About this task: Reproduce only the top of the records, down to and including the line containing "structure tokens, strides".

--- Exercise data Enclosed Below ---

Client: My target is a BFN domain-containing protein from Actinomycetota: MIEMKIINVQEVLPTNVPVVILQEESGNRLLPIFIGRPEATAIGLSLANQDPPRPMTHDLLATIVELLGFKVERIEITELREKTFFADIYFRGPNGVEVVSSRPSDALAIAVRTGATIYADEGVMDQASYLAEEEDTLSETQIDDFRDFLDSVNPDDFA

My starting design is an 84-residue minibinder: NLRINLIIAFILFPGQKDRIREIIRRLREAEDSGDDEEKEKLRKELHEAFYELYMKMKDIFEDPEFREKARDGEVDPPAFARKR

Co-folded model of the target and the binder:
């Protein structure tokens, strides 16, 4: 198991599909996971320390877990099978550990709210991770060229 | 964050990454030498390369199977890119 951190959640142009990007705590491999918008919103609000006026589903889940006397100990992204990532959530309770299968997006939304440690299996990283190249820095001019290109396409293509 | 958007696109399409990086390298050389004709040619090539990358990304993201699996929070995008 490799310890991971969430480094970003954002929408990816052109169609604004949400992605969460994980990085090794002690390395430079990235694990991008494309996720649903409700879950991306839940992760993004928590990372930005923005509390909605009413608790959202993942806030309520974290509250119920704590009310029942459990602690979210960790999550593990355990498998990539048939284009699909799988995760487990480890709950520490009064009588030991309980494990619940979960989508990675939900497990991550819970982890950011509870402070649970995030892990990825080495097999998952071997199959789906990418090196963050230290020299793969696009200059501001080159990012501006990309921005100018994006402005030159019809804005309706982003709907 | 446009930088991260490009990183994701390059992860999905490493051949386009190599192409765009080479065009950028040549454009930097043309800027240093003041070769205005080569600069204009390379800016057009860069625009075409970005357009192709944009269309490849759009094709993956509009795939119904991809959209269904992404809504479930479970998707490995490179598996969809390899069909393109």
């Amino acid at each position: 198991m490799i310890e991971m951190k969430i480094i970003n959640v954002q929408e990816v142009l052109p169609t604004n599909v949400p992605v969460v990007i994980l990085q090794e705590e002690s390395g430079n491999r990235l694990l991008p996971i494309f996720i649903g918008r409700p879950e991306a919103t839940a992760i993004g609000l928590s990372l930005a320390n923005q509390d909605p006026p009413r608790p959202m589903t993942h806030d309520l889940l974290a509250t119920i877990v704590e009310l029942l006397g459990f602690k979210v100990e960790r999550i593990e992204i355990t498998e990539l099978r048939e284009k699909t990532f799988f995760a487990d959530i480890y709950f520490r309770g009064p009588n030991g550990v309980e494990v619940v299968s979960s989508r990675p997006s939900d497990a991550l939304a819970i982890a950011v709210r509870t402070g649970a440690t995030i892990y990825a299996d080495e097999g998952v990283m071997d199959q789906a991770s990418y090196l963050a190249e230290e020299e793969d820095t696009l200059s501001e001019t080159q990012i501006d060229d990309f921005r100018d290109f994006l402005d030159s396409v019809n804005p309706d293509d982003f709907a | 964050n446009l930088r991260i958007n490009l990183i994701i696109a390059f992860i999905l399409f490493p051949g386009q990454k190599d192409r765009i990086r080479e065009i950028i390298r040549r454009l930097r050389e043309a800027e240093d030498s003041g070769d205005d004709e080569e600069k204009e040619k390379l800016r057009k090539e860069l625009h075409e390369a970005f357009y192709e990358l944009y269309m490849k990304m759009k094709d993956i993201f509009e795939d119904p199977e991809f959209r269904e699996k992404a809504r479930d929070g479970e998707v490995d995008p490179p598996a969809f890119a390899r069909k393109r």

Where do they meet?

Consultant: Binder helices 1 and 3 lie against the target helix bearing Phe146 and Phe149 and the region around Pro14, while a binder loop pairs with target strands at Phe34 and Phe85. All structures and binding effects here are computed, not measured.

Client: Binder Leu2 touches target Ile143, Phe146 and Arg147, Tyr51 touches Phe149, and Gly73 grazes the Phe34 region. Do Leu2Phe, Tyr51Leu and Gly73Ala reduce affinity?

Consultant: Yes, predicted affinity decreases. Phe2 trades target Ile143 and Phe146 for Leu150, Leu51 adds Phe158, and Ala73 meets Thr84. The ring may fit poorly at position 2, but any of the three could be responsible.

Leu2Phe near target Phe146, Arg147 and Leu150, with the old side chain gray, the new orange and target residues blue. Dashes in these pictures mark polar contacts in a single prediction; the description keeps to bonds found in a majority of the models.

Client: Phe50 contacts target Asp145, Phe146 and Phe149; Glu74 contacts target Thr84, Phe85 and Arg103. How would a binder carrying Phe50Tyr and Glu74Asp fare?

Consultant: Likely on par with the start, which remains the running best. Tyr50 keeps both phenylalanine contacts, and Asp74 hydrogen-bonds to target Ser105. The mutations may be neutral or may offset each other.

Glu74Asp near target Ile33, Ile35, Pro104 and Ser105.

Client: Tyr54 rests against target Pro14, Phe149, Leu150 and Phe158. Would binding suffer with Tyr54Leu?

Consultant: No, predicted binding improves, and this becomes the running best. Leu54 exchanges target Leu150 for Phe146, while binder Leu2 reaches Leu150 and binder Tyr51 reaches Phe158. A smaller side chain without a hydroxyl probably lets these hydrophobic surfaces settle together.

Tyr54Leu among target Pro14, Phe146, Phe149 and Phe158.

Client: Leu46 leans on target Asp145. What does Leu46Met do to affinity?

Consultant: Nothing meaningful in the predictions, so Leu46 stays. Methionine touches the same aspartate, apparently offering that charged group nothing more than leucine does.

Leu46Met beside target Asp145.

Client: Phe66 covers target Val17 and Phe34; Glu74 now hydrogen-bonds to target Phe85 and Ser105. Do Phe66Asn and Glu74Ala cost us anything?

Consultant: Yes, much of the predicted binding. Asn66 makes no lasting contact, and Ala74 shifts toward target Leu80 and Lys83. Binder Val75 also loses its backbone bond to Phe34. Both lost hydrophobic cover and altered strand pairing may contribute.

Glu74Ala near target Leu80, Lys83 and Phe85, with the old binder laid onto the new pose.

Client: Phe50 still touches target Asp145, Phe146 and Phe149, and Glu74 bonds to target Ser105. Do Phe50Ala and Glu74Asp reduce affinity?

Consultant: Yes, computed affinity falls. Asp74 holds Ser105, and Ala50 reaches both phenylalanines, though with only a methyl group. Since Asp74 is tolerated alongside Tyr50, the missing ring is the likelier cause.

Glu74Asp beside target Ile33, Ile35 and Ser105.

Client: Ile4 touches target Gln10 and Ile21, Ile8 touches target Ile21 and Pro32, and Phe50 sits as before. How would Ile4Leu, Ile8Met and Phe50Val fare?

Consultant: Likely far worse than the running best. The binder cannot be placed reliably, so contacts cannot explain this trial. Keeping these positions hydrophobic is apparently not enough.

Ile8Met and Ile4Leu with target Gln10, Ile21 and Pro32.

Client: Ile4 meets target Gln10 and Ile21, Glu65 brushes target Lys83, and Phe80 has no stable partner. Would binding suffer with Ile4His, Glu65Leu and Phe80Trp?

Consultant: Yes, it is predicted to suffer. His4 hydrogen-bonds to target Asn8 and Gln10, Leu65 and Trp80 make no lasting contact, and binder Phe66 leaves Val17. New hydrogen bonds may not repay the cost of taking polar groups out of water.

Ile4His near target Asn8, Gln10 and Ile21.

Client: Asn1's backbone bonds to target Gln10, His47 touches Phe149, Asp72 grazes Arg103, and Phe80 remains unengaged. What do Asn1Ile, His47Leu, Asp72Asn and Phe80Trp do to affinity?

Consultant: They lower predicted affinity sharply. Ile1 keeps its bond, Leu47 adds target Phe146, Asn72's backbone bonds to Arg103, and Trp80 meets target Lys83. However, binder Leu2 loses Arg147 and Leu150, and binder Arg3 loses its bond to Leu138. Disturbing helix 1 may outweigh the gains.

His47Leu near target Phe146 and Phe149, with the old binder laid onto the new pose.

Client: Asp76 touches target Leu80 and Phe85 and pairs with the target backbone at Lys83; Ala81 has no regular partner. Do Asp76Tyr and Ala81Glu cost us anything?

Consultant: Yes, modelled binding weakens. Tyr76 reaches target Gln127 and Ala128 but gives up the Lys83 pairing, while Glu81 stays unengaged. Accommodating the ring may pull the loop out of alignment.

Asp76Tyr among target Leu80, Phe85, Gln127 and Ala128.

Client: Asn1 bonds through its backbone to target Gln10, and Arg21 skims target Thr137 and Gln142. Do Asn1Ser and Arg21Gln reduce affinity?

--- End of Enclosed Exercise data ---

Response below:
Client: My target is a BFN domain-containing protein from Actinomycetota: MIEMKIINVQEVLPTNVPVVILQEESGNRLLPIFIGRPEATAIGLSLANQDPPRPMTHDLLATIVELLGFKVERIEITELREKTFFADIYFRGPNGVEVVSSRPSDALAIAVRTGATIYADEGVMDQASYLAEEEDTLSETQIDDFRDFLDSVNPDDFA

My starting design is an 84-residue minibinder: NLRINLIIAFILFPGQKDRIREIIRRLREAEDSGDDEEKEKLRKELHEAFYELYMKMKDIFEDPEFREKARDGEVDPPAFARKR

Co-folded model of the target and the binder:
């Protein structure tokens, strides 16, 4: 198991599909996971320390877990099978550990709210991770060229 | 964050990454030498390369199977890119 951190959640142009990007705590491999918008919103609000006026589903889940006397100990992204990532959530309770299968997006939304440690299996990283190249820095001019290109396409293509 | 958007696109399409990086390298050389004709040619090539990358990304993201699996929070995008 490799310890991971969430480094970003954002929408990816052109169609604004949400992605969460994980990085090794002690390395430079990235694990991008494309996720649903409700879950991306839940992760993004928590990372930005923005509390909605009413608790959202993942806030309520974290509250119920704590009310029942459990602690979210960790999550593990355990498998990539048939284009699909799988995760487990480890709950520490009064009588030991309980494990619940979960989508990675939900497990991550819970982890950011509870402070649970995030892990990825080495097999998952071997199959789906990418090196963050230290020299793969696009200059501001080159990012501006990309921005100018994006402005030159019809804005309706982003709907 | 446009930088991260490009990183994701390059992860999905490493051949386009190599192409765009080479065009950028040549454009930097043309800027240093003041070769205005080569600069204009390379800016057009860069625009075409970005357009192709944009269309490849759009094709993956509009795939119904991809959209269904992404809504479930479970998707490995490179598996969809390899069909393109």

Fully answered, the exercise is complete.